Cánto tempo ollando ó ceo i á terra.
cántas olladas perdidas
pra que agora
poidas bagoar docemente.
¿TÚ QUÉ SABES…?

¿Tú qué sabes de los miles de horas,
de los siglos que fueron necesarios
para que tus senos soporten ahora la luz
en perfecto equilibrio,
para que iluminen esta milagrosa estancia?

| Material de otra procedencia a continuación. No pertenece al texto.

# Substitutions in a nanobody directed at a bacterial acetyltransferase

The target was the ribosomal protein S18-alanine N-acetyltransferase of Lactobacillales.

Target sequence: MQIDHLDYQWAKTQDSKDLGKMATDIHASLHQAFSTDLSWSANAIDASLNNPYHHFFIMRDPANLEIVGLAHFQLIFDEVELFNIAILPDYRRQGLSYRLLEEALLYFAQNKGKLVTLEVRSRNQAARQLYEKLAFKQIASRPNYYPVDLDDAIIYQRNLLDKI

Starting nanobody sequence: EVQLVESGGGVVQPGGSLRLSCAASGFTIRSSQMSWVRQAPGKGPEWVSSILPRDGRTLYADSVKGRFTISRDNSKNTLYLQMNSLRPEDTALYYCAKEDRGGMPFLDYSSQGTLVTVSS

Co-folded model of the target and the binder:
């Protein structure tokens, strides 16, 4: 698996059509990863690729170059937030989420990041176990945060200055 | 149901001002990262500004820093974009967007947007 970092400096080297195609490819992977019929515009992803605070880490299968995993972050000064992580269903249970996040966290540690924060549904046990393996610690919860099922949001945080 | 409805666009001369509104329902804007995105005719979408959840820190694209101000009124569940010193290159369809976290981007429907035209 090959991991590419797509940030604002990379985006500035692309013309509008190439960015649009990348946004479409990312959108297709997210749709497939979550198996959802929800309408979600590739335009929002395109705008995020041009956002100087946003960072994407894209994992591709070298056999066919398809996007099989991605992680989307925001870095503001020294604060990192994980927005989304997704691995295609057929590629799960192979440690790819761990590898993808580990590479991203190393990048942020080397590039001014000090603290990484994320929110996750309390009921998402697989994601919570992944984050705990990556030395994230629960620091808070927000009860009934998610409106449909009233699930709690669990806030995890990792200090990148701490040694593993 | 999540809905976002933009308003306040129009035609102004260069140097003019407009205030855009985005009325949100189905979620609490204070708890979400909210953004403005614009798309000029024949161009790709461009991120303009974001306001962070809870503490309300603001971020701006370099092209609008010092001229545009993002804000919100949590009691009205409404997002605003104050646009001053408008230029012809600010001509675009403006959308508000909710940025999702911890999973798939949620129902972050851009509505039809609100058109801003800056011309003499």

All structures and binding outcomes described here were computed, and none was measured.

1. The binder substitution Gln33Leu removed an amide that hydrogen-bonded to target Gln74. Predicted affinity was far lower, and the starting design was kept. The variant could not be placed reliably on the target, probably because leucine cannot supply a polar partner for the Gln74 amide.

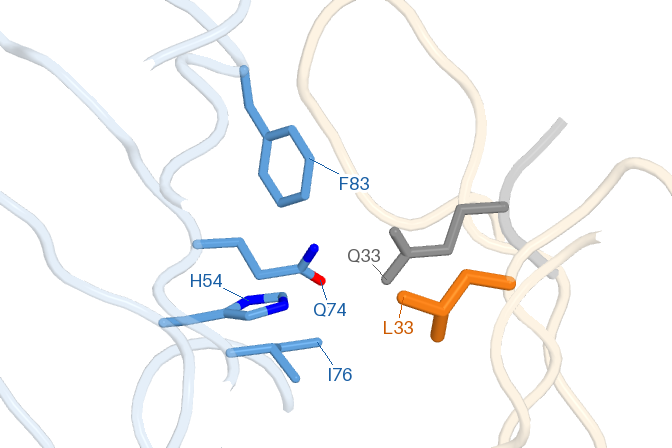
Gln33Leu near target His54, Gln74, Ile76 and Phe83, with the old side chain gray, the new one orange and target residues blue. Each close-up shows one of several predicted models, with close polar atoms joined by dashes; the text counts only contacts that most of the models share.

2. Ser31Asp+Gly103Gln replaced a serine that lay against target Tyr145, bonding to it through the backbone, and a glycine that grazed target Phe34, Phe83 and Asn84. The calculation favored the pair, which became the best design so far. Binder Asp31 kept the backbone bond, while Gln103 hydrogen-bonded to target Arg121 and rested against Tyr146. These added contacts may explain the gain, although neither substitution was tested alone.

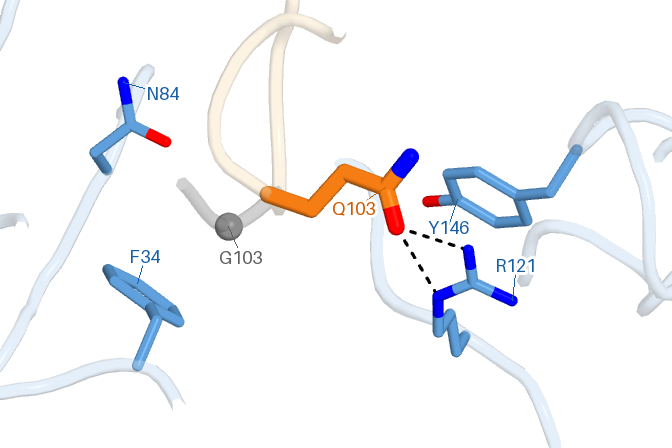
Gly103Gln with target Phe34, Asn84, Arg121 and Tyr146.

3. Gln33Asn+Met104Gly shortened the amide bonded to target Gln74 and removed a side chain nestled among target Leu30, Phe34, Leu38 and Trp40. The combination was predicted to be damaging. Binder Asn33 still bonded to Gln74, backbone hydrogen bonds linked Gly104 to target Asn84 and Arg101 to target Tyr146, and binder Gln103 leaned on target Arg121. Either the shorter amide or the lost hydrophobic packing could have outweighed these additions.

¿Y ese gran esfuerzo de infinitos instantes
para pulir el marfil de tus muslos
y para que tu frente
pueda ser coronada por las rosas?

Millares de días y de noches
para que el cuarzo de tus pies
sea casi leves alas.
Para que tu voz no pese en el aire,
cuántas herramientas han tenido que cegarse.
Cuántos silencios
para que ahora tus manos puedan
cortar una rosa en la noche.
Cuánto tiempo mirando al cielo y a la tierra,
cuántas miradas perdidas
para que ahora
puedas llorar dulcemente.





En http://members.fortunecity.com/mundopoesia2/autores/luis_pimentel.htm está la traducción al completo que M. González Garcés compiló para la Antoloxía que publicó el nº 238 de la colección Visor de Poesía (pero sin las correspondientes poesías en gallego). Uno se puede apañar con eso, supongo. La página web de Visor me informa de que el precio del librito no supera los 5 € (a mi me ha costado 0.50 € esta mañana, lo mismo que el volumen, en la misma editorial, de Villangómez Llobet, pero es que soy un pirata de los que ya no quedan). No sé. Si os gustan los poemas de la página, a lo mejor podríais bajar volando a la librería. Vamos, digo.